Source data
★ ★ ★ ★ ★ ★ ★

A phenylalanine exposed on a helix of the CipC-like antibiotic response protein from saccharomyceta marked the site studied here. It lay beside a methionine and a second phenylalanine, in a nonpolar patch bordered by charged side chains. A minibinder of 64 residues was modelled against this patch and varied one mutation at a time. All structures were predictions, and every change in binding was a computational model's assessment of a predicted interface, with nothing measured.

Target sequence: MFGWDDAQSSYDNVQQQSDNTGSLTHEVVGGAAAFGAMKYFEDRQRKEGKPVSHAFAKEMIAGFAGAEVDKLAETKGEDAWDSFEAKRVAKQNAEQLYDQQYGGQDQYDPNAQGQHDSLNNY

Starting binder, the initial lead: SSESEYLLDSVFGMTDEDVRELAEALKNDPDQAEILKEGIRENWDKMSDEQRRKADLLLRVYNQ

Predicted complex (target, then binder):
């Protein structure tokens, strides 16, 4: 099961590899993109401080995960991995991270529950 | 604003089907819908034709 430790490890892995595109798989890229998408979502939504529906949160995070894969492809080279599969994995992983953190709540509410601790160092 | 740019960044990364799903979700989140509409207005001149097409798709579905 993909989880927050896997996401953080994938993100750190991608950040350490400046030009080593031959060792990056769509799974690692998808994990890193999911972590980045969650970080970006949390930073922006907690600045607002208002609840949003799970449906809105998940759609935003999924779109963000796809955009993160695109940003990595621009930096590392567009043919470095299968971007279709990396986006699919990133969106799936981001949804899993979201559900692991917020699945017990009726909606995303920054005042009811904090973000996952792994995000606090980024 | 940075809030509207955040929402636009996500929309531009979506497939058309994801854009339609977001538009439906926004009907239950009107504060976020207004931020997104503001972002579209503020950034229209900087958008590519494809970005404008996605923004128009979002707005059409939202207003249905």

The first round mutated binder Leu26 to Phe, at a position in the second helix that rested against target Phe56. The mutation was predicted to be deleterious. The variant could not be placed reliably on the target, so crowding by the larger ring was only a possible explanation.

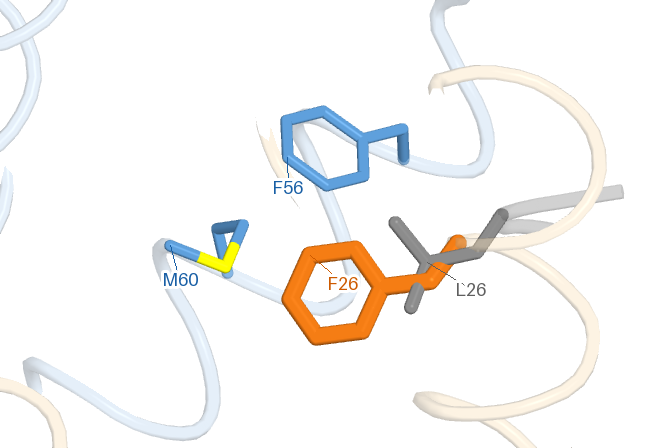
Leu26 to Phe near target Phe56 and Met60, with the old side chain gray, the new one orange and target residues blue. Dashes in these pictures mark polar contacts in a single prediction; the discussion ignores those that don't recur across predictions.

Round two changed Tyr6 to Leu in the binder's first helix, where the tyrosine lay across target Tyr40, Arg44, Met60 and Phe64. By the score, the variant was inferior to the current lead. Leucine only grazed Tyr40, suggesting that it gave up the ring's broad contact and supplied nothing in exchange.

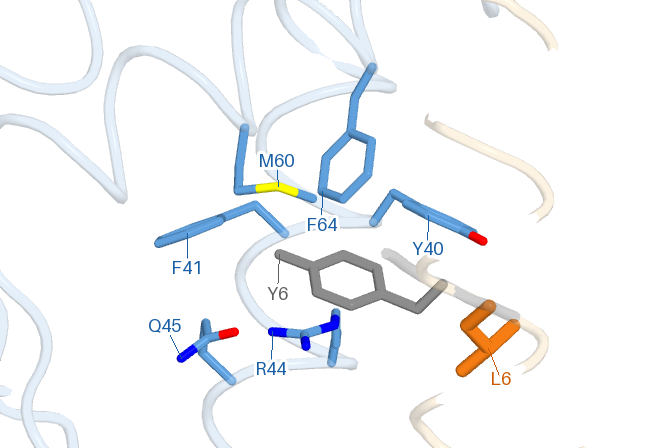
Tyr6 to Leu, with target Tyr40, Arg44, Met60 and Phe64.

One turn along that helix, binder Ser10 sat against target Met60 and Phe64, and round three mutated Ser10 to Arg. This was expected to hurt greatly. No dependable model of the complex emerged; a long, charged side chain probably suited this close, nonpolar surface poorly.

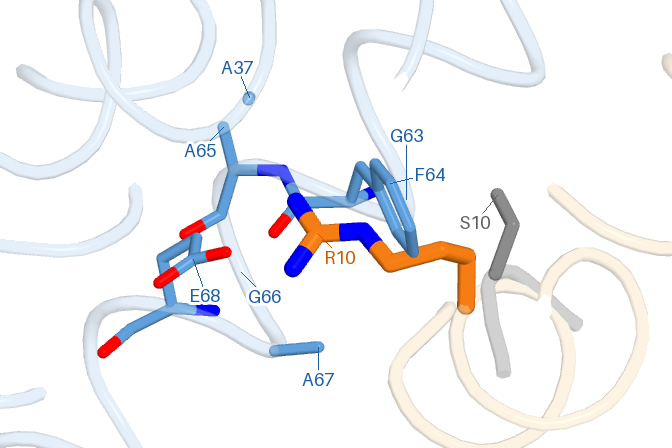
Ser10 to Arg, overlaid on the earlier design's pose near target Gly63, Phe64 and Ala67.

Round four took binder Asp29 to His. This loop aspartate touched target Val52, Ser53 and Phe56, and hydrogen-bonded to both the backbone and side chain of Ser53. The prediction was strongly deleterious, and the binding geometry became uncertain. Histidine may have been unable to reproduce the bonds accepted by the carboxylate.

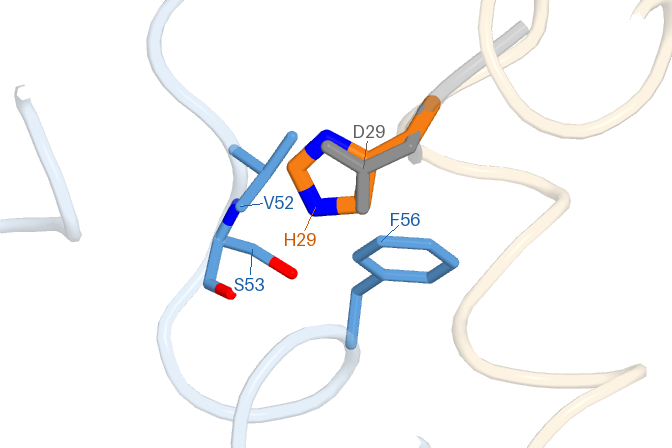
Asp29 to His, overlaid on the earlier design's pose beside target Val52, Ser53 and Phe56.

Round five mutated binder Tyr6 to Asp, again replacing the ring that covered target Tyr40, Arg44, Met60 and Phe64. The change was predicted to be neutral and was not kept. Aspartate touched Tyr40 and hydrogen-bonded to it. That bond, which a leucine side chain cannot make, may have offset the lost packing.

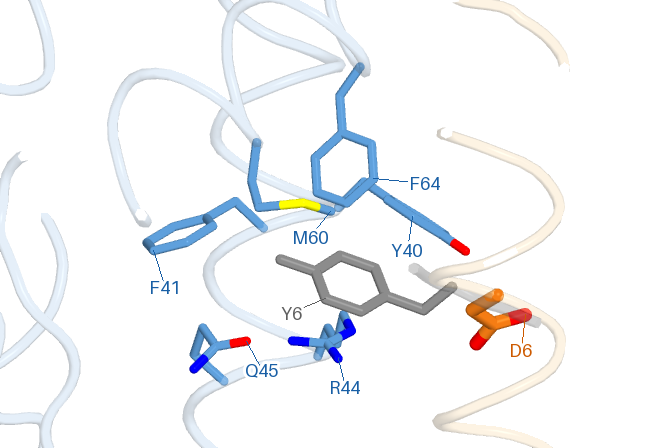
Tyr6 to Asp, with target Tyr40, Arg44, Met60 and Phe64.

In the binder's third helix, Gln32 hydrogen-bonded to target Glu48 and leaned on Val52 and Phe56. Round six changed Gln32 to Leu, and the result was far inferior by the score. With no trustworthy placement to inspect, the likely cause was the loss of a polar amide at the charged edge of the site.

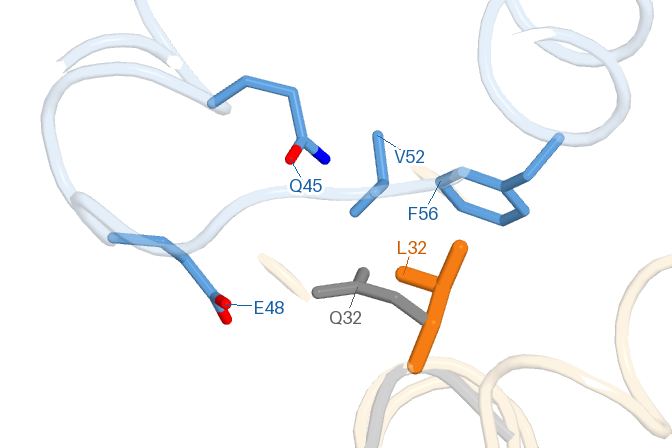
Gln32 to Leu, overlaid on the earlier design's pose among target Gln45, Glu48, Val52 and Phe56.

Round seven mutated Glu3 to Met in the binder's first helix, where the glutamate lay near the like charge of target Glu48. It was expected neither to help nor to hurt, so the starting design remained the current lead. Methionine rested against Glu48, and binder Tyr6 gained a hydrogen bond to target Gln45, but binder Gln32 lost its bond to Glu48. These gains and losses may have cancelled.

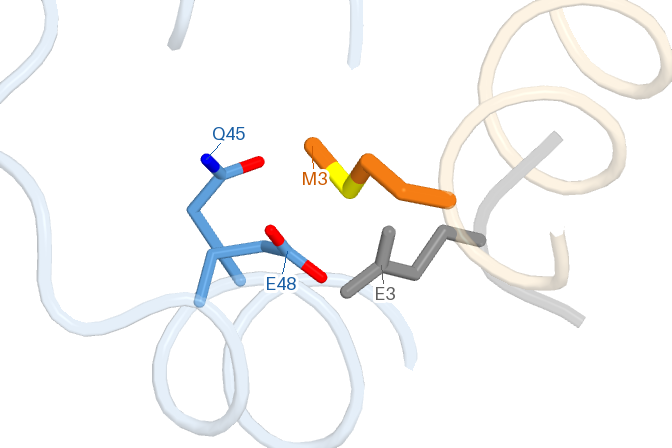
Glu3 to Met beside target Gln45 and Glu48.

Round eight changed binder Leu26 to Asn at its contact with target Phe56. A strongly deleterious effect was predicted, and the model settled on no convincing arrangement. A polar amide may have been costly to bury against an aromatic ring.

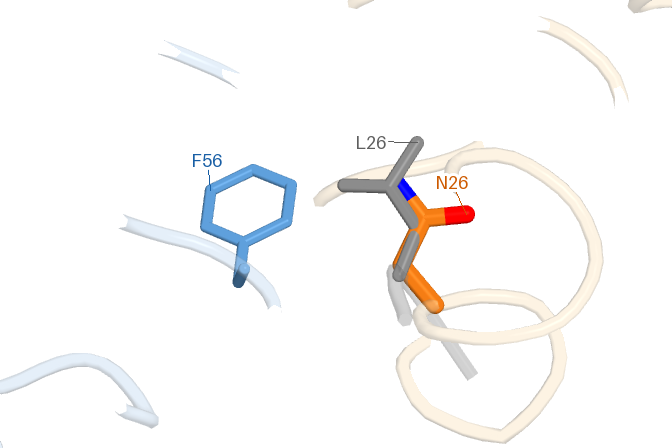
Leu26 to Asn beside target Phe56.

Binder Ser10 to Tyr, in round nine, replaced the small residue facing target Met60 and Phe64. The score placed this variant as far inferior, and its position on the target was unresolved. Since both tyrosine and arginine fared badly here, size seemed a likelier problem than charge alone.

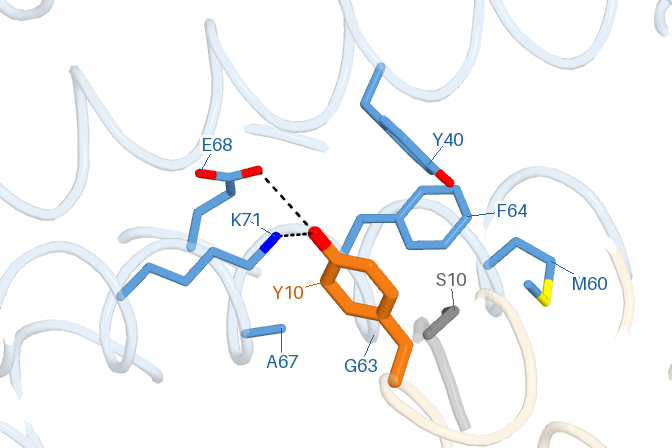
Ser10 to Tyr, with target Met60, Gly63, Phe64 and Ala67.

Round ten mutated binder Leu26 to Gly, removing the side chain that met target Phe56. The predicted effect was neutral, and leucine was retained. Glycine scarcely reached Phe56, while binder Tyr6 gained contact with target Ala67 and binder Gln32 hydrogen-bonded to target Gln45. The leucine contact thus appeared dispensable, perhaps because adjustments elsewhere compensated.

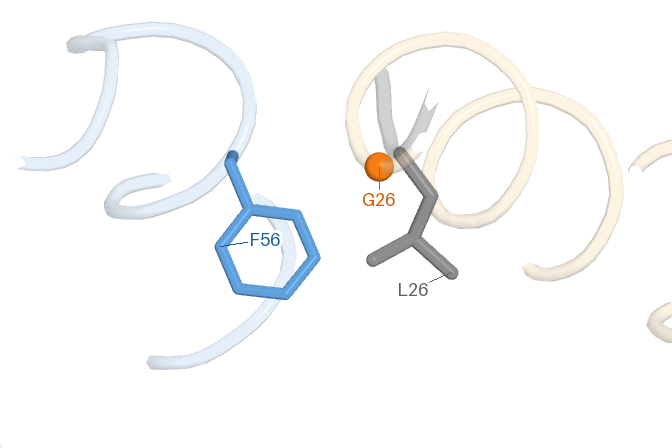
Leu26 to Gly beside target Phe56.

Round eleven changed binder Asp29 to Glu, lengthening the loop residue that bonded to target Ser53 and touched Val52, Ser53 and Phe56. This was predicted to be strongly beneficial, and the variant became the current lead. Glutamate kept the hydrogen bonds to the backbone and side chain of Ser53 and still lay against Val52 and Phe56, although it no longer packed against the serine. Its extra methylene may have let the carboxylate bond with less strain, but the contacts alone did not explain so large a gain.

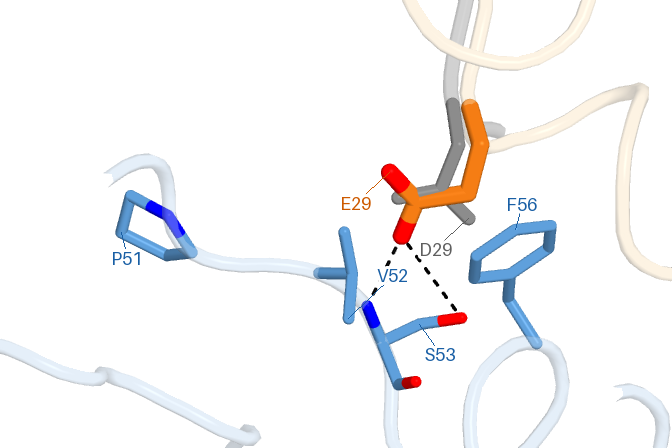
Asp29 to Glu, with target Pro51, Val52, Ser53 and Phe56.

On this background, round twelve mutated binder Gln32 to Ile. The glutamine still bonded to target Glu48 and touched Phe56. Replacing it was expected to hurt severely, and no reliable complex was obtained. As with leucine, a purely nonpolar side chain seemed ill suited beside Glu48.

★ ★ ★ ★ ★ ★ ★

**WORK INSTRUCTIONS**
In the records above, find the line with "Round eleven changed" and the line with "Asp29 to Glu, with"; please transcribe exactly those two lines and all lines between them, omitting any picture.

**OUTPUT FOR THIS TASK**
Round eleven changed binder Asp29 to Glu, lengthening the loop residue that bonded to target Ser53 and touched Val52, Ser53 and Phe56. This was predicted to be strongly beneficial, and the variant became the current lead. Glutamate kept the hydrogen bonds to the backbone and side chain of Ser53 and still lay against Val52 and Phe56, although it no longer packed against the serine. Its extra methylene may have let the carboxylate bond with less strain, but the contacts alone did not explain so large a gain.

Asp29 to Glu, with target Pro51, Val52, Ser53 and Phe56.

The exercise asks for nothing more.